Nevertheless, according to him, I broke him because we've always been two opposite people, and he needed to change certain aspects of who he was to try to make this work between us, knowing that it wouldn't otherwise. Thus, I've supposedly "created this monster." And his personality is split in two because he doesn't know how to deal with nor accept certain parts of himself, some of that being my fault because of what I've made him become over the years. And he says that he doesn't think we'll ever be able to accept each other and someone will always end up unhappy.

And granted, this isn't the person I thought I once knew anymore. He's callous, vile, and incredibly hurtful at times. Yet, still, something in me wants to keep fighting for this marriage regardless. Perhaps because I'm an idiot with no self-respect whatsoever, I don't know. Or maybe because I keep clinging to the hope that he does love me despite everything and these past 7 years couldn't have been a waste and merely built on lies and denial on both of our ends, because I don't know if I could take it if I ever come to the realization that they were. Not to mention, I'm scared to death of what he would do to himself, what I'd do to myself, and what would become of us if this was truly over.

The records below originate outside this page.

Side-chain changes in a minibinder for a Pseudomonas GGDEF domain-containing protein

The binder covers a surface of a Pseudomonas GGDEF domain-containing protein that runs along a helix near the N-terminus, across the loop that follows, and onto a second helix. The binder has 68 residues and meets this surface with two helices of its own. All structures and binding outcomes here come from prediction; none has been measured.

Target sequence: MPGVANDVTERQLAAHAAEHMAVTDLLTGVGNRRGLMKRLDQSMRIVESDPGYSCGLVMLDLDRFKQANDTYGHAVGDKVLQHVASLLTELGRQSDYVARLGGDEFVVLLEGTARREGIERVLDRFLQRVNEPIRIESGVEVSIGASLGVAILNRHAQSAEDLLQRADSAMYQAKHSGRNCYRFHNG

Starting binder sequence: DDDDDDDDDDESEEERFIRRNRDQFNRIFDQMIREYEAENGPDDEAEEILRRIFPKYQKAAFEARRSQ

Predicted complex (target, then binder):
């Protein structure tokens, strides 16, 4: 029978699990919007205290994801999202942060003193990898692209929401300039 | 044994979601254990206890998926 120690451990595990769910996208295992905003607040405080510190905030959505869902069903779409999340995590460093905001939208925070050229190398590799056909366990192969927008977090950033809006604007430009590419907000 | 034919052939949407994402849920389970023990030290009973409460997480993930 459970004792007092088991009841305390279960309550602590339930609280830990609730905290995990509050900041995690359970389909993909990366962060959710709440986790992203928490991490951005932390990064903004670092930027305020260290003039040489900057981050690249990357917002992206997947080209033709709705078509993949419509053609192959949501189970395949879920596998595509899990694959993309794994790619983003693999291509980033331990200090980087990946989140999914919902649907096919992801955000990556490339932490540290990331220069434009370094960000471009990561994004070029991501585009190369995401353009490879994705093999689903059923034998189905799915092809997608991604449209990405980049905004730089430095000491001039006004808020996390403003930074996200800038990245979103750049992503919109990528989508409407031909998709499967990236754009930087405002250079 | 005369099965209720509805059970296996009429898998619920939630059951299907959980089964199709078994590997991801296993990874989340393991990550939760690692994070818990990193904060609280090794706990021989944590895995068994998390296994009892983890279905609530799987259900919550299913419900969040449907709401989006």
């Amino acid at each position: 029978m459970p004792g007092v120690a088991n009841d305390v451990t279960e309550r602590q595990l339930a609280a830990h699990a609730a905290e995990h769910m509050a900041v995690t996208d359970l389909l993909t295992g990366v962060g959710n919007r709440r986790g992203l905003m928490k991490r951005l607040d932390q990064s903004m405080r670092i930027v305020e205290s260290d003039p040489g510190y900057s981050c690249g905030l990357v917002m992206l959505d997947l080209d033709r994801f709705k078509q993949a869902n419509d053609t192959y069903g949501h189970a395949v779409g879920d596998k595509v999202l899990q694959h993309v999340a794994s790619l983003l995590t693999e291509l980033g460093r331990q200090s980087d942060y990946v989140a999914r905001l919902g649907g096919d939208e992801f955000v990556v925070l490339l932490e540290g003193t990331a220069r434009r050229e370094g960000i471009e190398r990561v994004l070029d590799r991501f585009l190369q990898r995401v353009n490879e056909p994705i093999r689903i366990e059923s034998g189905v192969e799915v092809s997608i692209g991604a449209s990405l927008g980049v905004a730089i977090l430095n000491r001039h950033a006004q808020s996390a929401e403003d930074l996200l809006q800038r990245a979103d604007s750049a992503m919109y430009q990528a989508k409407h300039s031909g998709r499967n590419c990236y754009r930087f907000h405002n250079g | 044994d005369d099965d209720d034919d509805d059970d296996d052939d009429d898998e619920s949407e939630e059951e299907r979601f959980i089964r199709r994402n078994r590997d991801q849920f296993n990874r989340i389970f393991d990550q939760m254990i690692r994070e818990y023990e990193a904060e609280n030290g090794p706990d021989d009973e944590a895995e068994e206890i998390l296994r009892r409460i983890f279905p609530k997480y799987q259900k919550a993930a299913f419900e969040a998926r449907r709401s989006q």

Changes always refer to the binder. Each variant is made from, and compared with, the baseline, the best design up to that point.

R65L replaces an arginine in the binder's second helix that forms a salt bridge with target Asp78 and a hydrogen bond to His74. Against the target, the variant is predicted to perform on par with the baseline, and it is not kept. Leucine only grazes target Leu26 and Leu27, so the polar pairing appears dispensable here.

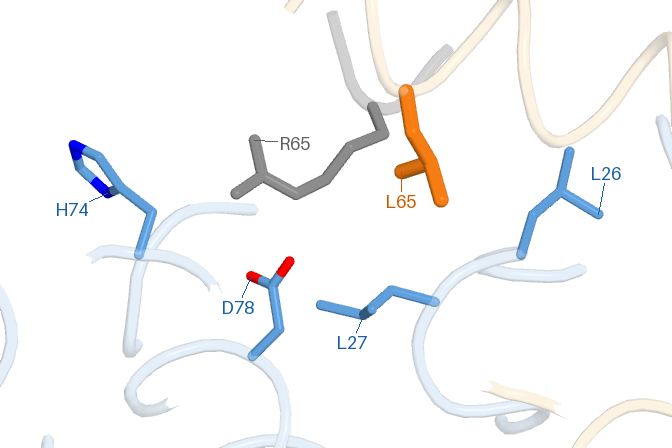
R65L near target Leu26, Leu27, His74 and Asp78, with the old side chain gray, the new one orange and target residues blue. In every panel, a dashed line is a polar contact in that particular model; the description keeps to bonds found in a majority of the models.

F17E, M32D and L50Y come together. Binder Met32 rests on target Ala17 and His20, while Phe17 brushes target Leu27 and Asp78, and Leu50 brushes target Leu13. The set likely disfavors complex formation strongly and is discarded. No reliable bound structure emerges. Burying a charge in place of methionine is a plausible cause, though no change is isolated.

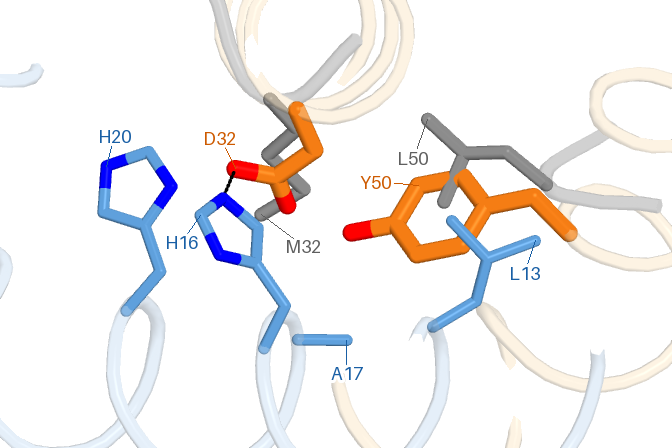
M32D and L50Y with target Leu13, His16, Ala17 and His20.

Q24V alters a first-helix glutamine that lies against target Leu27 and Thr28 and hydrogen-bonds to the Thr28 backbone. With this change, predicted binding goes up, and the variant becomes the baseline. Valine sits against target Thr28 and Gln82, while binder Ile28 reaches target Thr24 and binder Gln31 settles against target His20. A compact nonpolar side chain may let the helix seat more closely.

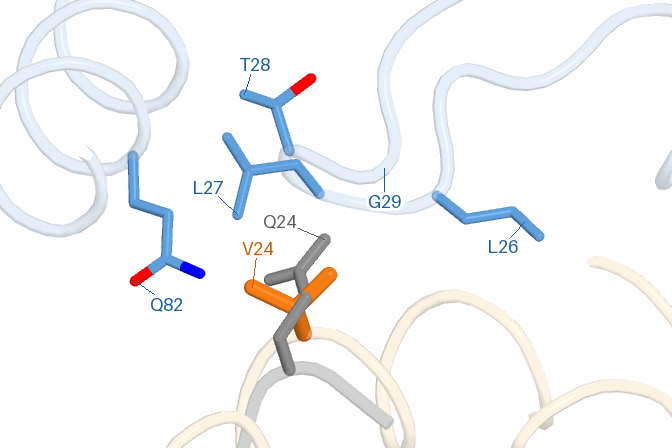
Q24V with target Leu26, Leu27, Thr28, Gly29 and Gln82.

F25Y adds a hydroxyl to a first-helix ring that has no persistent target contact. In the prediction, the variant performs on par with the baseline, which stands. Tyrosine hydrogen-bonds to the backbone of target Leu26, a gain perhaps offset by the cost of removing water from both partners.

Marriage is complicated, especially if you’re being abused. It’s ok to have complicated feelings, it doesn’t make you stupid or a bad person. These kinds of relationships can be really hard to leave and it makes sense that you feel conflicted. It’s not your fault that he feels and thinks the way he does, he is an adult and responsible for himself always. I wish you the best of luck and happiness whatever decision you choose to make.
 

Ash600

Of dust and shadows
SF Creative
SF Supporter
He said it himself: "Maybe I really am a sociopath and incapable of empathy or love," hence why I say maybe I'm in denial with the way I view him at times, and my expectations of him might be highly misplaced--not that I have too many of those...anymore. But on the other hand, there's the whole having been together for 7 years thing, which doesn't seem like it means dick to him as of late, but to me, it's still something worth fighting for.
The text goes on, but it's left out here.